Dealertrack Credit Availability Index
Auto loan access increased modestly in February but remained down year over year
All Auto Loans Index (Jan2019=100)
Credit Availability Factors Mixed in February
Movement in credit availability factors was mixed in February. Yield spreads widened, down payments increased, and average terms shortened, and those moves limited credit access for consumers. However, the approval rate increased, the subprime share increased, and the share of loans with negative equity increased, and those moves expanded credit access for consumers.
The average yield spread on auto loans widened, so rates consumers saw on auto loans were less attractive in February relative to bond yields, and both moved higher. The average auto loan rate increased by 37 basis points (BPs) in February compared to January, while the 5-year U.S. Treasury increased by 29 BPs, resulting in a wider average observed yield spread.
The approval rate increased by 0.2 percentage points in February but was down 2.1 percentage points year over year. The subprime share increased to 11.9% from 10.7% in January but was down 0.8 percentage points year over year. The average down payment percentage increased by 0.2 percentage points and was up 2.2 percentage points year over year. The share of loans with greater than 72-month terms declined 0.8 percentage points and was down 0.8 percentage points year over year.

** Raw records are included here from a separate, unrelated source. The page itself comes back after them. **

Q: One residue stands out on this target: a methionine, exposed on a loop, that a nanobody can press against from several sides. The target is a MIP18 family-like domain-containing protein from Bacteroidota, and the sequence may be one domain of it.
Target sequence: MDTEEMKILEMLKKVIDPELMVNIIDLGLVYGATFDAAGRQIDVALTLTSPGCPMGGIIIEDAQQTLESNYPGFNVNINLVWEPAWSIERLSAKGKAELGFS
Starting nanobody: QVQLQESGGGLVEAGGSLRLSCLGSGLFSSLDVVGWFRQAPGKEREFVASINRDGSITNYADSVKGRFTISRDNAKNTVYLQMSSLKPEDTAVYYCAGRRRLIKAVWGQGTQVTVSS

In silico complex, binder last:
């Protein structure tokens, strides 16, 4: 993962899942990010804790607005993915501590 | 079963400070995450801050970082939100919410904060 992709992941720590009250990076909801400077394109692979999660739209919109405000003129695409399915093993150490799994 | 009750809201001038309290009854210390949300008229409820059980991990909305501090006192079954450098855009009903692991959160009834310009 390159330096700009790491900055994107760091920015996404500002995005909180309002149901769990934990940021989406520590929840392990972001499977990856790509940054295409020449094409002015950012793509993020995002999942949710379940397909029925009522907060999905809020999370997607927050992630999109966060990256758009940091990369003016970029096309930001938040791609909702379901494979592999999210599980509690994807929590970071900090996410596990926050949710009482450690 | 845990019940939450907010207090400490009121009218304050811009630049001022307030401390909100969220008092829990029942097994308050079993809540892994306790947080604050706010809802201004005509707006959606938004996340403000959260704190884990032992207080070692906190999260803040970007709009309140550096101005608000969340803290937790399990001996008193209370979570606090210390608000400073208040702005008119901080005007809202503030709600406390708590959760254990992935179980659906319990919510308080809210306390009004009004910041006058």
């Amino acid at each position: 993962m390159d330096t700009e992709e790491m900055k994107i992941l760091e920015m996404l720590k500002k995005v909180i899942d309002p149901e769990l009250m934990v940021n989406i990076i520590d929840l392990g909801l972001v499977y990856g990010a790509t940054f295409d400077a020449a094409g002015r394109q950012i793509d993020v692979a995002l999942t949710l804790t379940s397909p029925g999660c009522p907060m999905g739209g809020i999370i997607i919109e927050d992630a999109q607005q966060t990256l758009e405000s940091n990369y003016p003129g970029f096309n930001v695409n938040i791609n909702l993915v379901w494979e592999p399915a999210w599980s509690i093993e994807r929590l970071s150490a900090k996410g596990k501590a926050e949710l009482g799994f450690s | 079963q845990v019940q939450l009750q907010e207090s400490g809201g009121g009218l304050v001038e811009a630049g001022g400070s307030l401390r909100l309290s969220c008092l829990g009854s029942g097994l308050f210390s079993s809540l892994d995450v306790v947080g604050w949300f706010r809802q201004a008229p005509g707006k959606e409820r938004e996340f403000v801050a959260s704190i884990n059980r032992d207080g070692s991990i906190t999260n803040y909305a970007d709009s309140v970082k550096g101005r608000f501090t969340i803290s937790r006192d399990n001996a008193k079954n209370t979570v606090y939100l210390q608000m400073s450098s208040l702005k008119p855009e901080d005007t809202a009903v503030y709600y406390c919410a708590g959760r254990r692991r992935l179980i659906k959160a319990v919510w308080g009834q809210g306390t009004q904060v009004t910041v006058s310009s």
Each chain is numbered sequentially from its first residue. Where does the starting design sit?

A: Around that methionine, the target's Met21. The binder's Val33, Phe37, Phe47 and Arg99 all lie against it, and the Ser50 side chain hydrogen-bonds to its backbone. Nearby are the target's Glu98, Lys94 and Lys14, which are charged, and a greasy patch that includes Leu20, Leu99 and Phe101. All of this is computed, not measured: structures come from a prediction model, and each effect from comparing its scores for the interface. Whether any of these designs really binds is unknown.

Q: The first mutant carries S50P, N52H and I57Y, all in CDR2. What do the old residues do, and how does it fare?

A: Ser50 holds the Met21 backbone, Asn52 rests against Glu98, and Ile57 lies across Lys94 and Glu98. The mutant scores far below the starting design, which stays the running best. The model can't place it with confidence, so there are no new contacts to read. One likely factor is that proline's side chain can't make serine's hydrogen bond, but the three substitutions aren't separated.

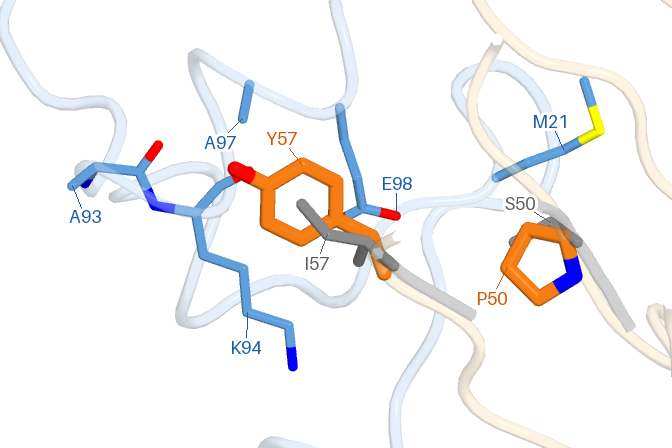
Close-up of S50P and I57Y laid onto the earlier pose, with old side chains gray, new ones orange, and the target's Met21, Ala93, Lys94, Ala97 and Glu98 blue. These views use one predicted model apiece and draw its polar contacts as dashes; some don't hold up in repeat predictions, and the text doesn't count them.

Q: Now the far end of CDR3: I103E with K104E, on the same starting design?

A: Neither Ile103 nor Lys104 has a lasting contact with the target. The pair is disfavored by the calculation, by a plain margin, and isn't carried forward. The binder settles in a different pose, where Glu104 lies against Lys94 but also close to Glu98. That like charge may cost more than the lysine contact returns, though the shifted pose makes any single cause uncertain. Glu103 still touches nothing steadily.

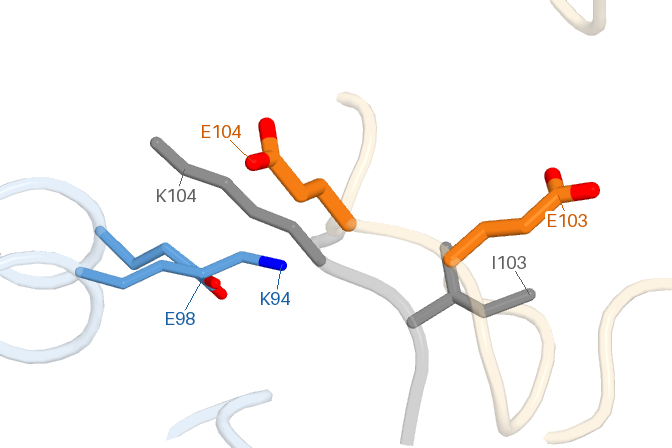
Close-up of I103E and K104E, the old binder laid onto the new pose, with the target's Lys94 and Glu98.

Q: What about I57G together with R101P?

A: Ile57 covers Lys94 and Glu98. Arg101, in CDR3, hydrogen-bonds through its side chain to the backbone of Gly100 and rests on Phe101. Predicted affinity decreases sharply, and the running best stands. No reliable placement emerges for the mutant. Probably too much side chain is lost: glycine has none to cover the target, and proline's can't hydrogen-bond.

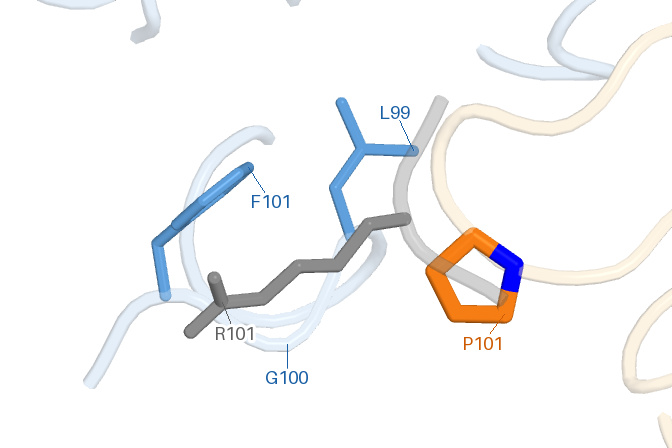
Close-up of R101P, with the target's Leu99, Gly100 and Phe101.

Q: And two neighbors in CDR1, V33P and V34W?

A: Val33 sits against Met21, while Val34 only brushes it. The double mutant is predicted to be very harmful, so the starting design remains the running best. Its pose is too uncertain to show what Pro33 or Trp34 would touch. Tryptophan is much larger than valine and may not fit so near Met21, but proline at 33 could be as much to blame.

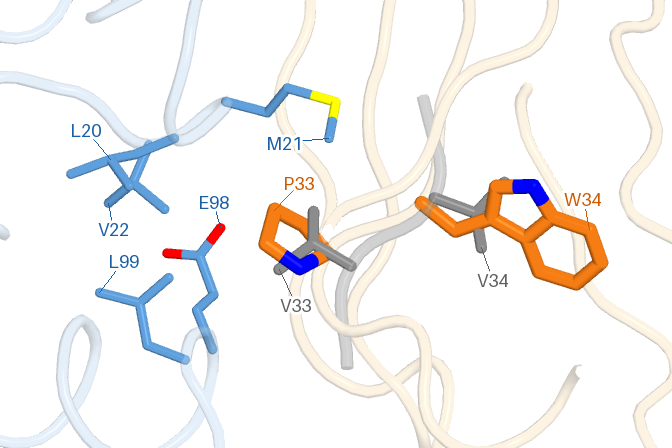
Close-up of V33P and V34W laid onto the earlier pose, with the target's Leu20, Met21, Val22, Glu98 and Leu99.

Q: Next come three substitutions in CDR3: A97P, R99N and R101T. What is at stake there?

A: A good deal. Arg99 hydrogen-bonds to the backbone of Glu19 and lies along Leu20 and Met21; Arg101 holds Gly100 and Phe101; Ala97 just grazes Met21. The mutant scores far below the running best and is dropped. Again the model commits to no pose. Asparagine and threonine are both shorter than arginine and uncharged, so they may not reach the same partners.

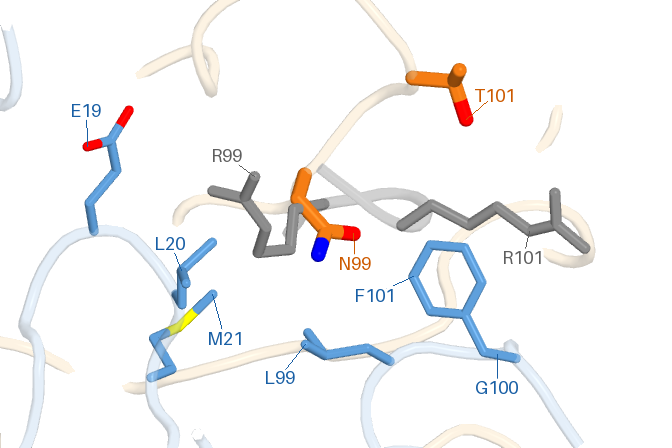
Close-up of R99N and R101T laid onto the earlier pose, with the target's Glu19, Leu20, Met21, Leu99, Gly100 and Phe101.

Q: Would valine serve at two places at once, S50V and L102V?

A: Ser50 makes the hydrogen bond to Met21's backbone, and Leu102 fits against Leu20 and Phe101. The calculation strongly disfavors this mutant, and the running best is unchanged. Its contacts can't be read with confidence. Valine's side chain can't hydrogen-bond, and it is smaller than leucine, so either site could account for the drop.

Access to Most Loan Types Loosened
All loan types saw loosening in February, with used loans loosening the least and new loans loosening the most. On a year-over-year basis, all channels were tighter, with new loans having seen the most tightening.

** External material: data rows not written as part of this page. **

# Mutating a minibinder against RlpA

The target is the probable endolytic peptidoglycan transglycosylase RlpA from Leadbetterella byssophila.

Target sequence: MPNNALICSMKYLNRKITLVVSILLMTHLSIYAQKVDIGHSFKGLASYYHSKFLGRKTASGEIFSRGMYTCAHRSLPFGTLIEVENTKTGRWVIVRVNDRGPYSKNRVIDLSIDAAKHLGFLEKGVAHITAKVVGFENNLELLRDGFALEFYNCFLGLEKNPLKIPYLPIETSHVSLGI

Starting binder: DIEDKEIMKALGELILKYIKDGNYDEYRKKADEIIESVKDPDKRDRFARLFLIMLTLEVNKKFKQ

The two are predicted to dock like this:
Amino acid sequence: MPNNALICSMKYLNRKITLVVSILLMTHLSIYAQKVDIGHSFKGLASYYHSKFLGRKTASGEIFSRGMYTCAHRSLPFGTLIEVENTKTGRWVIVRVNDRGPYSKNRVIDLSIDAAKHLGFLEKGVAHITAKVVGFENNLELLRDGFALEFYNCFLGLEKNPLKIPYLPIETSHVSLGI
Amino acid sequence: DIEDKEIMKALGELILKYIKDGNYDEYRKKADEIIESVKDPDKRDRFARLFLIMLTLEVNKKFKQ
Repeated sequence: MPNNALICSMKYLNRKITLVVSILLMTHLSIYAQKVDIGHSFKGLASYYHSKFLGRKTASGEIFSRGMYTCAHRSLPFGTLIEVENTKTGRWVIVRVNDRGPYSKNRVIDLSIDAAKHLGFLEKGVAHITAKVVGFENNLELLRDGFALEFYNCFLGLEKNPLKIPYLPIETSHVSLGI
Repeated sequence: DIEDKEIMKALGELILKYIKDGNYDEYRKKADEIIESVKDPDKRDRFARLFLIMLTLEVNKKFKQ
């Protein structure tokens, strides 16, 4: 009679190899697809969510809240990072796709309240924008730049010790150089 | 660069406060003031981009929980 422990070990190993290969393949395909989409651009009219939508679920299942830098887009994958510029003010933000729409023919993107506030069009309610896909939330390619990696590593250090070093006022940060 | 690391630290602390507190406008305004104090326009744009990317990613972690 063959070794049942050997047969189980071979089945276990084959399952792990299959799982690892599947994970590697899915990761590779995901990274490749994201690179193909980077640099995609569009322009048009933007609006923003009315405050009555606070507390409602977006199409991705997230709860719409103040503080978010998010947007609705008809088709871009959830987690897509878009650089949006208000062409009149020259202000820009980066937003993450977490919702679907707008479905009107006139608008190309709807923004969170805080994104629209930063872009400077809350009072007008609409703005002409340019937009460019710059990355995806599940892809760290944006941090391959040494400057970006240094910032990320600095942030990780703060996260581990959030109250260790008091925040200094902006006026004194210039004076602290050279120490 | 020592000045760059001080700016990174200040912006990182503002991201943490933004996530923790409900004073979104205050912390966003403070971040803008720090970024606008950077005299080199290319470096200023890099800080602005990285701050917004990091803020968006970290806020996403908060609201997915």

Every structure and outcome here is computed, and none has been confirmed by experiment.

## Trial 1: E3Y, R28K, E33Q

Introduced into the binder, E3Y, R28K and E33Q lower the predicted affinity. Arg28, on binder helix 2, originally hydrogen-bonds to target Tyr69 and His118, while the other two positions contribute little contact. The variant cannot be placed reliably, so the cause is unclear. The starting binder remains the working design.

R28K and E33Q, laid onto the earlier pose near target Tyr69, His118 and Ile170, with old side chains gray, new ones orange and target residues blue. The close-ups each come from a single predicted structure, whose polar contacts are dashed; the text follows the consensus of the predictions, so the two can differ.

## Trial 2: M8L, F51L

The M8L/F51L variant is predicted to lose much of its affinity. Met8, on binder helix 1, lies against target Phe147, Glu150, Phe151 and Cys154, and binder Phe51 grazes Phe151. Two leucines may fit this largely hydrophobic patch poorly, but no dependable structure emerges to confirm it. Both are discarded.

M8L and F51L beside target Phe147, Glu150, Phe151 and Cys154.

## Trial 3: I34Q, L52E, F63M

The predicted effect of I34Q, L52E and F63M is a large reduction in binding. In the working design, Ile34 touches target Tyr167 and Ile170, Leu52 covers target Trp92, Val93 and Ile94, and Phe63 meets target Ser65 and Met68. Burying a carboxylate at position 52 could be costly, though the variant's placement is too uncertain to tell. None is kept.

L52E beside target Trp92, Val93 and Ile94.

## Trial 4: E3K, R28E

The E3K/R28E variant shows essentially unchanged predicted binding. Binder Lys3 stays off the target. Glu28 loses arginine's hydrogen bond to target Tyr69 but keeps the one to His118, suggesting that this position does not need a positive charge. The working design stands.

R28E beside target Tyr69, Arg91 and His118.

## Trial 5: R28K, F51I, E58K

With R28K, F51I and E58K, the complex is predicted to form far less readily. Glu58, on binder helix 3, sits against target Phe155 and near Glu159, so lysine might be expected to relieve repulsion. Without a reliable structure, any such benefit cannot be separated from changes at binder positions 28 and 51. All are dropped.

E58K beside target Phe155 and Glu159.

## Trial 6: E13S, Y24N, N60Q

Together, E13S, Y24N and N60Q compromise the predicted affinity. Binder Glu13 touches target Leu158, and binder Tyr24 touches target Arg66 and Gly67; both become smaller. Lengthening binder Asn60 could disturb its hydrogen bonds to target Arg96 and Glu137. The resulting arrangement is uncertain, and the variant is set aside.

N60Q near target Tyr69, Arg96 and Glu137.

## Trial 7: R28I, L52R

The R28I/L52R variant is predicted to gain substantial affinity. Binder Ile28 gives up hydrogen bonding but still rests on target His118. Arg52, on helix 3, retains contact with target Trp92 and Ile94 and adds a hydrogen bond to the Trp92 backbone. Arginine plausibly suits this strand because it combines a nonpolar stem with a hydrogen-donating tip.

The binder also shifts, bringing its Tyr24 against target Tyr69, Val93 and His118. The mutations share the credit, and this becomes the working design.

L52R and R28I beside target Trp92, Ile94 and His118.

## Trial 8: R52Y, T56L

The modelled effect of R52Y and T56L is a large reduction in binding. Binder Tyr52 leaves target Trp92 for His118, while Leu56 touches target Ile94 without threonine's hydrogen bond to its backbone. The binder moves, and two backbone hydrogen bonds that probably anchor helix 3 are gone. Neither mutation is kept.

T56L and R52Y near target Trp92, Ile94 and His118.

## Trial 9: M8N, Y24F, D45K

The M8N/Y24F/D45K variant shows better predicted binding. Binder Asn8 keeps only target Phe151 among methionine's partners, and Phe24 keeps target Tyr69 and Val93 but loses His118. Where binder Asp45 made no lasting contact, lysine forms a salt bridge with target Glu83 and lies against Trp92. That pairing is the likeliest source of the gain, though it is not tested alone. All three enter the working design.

Credit access loosened across most lender types in February, with only auto-focused finance companies tightening and banks loosening the most. On a year-over-year basis, credit access was tighter across most lender types except auto-focused finance companies. Over the last year, credit unions have tightened the most.
Each Dealertrack Auto Credit Index tracks shifts in loan approval rates, subprime share, yield spreads and loan details, including term length, negative equity, and down payments. The index is baselined to January 2019 to show how credit access shifts over time.
Measures of Consumer Confidence Mixed in February
The Conference Board Consumer Confidence Index® declined 2.9% in February, as views of the present situation improved, but future expectations fell by 8.3%. Plans to purchase a vehicle in the next six months fell to the lowest level since November 2021. The confidence index did not decline as much during the pandemic as the sentiment index from the University of Michigan, but that series has improved every month this year. The Michigan index increased 3.2% in February and was up 6.7% year over year. Consumers’ views of vehicle buying conditions declined modestly in February but remained much better than a year ago. The daily index of consumer sentiment from Morning Consult measured improving sentiment in February following a slight decline in January. That index increased 3.2% in February as the price of gasoline declined. According to AAA, the national average price for unleaded gas fell 4.1% in February to $3.36 per gallon on Feb. 28, down 7% year over year.
The Dealertrack Credit Availability Index is a monthly index based on Dealertrack credit application data and will indicate whether access to auto loan credit is improving or worsening. The index will be published around the 10th of each month.